退職時に本人から、「自分の行為は本来懲戒解雇に相当するものであることを認める」旨の念書をとってこようとする場合があります。
納得いかない書類には一切サインしないことが事後トラブルを避けるためには賢明な方法といえるでしょう。
斉藤組事件 札幌地裁 昭和61.3.27
事実上懲戒解雇理由が存在したと認定。
建設会社の従業員が社外の者から会社の経理関係書類の工作を依頼され、工作の謝礼として10万円を受領していたことが判明。
会社としては懲戒解雇に該当するが、懲戒解雇にした場合の本人の将来への影響等を考えて、形式上は「事業縮小のため」との理由とし、中小企業共済制度による退職金は出すが、その余の退職金は支払わない旨提案し、本人もこれを了承したため、右の理由をもって解雇した。
ところが、その後になって解雇された従業員が退職金を請求した。
裁判所は、「原告は、・・・形式的には「事業縮小のため」という会社都合を理由として解雇されたものの、その実質は懲戒解雇であり、原告も右の事実を承知していたと言うべきである。
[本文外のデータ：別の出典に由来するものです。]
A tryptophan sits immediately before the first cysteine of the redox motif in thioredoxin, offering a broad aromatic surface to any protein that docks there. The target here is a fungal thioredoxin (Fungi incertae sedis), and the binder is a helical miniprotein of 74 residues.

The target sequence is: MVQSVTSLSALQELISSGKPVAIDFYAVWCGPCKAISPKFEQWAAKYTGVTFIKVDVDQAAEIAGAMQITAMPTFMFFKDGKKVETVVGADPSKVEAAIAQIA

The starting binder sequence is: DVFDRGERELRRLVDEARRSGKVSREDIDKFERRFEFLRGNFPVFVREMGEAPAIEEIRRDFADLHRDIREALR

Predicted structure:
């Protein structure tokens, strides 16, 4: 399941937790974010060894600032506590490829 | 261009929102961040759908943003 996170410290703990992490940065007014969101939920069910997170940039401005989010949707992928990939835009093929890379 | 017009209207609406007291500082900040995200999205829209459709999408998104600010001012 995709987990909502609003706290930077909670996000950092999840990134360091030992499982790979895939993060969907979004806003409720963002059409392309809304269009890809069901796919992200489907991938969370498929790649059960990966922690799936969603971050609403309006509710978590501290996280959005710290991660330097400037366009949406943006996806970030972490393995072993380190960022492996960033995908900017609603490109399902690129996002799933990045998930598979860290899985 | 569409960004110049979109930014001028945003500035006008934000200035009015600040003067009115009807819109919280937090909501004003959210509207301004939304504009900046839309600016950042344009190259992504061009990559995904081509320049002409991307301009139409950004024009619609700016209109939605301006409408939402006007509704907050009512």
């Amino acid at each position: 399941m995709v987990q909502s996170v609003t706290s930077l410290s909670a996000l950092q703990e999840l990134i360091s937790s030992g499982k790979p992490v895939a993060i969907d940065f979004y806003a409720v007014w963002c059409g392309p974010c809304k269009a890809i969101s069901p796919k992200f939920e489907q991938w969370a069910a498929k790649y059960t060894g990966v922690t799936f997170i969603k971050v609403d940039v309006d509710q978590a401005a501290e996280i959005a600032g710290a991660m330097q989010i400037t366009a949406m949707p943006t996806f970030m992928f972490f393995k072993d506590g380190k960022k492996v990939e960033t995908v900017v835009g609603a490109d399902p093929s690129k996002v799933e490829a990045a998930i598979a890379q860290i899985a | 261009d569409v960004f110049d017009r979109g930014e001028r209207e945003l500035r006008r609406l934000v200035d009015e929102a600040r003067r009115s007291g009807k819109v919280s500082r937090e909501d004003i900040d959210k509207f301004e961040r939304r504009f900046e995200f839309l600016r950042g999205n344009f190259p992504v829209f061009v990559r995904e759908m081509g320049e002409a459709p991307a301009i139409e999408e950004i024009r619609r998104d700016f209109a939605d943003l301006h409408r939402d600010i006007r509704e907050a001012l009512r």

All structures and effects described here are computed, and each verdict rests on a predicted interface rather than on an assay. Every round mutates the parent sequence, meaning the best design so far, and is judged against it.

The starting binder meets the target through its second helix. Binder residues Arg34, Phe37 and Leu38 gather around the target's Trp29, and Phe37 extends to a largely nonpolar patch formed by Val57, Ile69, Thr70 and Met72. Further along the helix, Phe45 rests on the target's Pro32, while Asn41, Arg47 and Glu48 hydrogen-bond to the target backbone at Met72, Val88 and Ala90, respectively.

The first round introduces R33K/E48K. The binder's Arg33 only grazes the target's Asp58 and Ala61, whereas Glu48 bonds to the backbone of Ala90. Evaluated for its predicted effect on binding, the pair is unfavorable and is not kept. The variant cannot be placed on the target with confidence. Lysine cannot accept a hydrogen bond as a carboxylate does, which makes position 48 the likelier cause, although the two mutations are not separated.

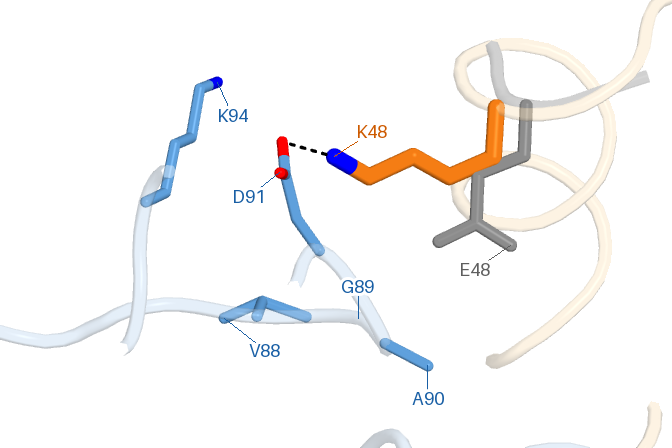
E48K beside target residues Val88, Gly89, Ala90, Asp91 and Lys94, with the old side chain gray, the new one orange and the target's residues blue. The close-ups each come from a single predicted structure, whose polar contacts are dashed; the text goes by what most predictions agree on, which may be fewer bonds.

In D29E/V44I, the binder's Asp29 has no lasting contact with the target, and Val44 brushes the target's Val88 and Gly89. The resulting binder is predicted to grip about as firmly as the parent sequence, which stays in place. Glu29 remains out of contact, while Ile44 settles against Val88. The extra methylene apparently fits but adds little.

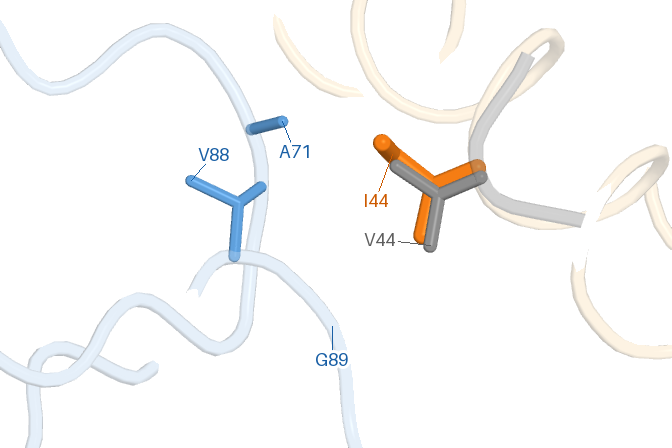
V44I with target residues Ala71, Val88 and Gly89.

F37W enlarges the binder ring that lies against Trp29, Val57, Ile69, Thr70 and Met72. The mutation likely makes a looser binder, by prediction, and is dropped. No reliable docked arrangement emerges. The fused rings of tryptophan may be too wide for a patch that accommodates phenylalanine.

・・・・被告の退職金規程には第5条に「就業規則の規定により懲戒解雇した場合には、退職金を支給しない。手続上依願退職の形式により退職させた者も含む」との定めがあることが認められるところ、右後段の規定の趣旨は、実質は懲戒解雇であるが、会社が当該従業員の将来を考えて、懲戒解雇とはせず、別の形式をとって退職させ、当該従業員もそのことを了解している場合は、退職金は支給しないというにあると解されるから、その形式としては必ずしも依願退職の形式がとられた場合に限られず、これと同視しうる場合も含まれるものと言うべきである。
本件の場合、・・・被告の担当者・・・が原告に対し、懲戒事由の存在を説明し、原告においても特にこれを否定せず、形式上「事業縮小による解雇」とすることを了解していたのであるから、依願退職の形式によって退職させられたのと同視しうる場合として、右後段に該当するものと解するのが相当である。」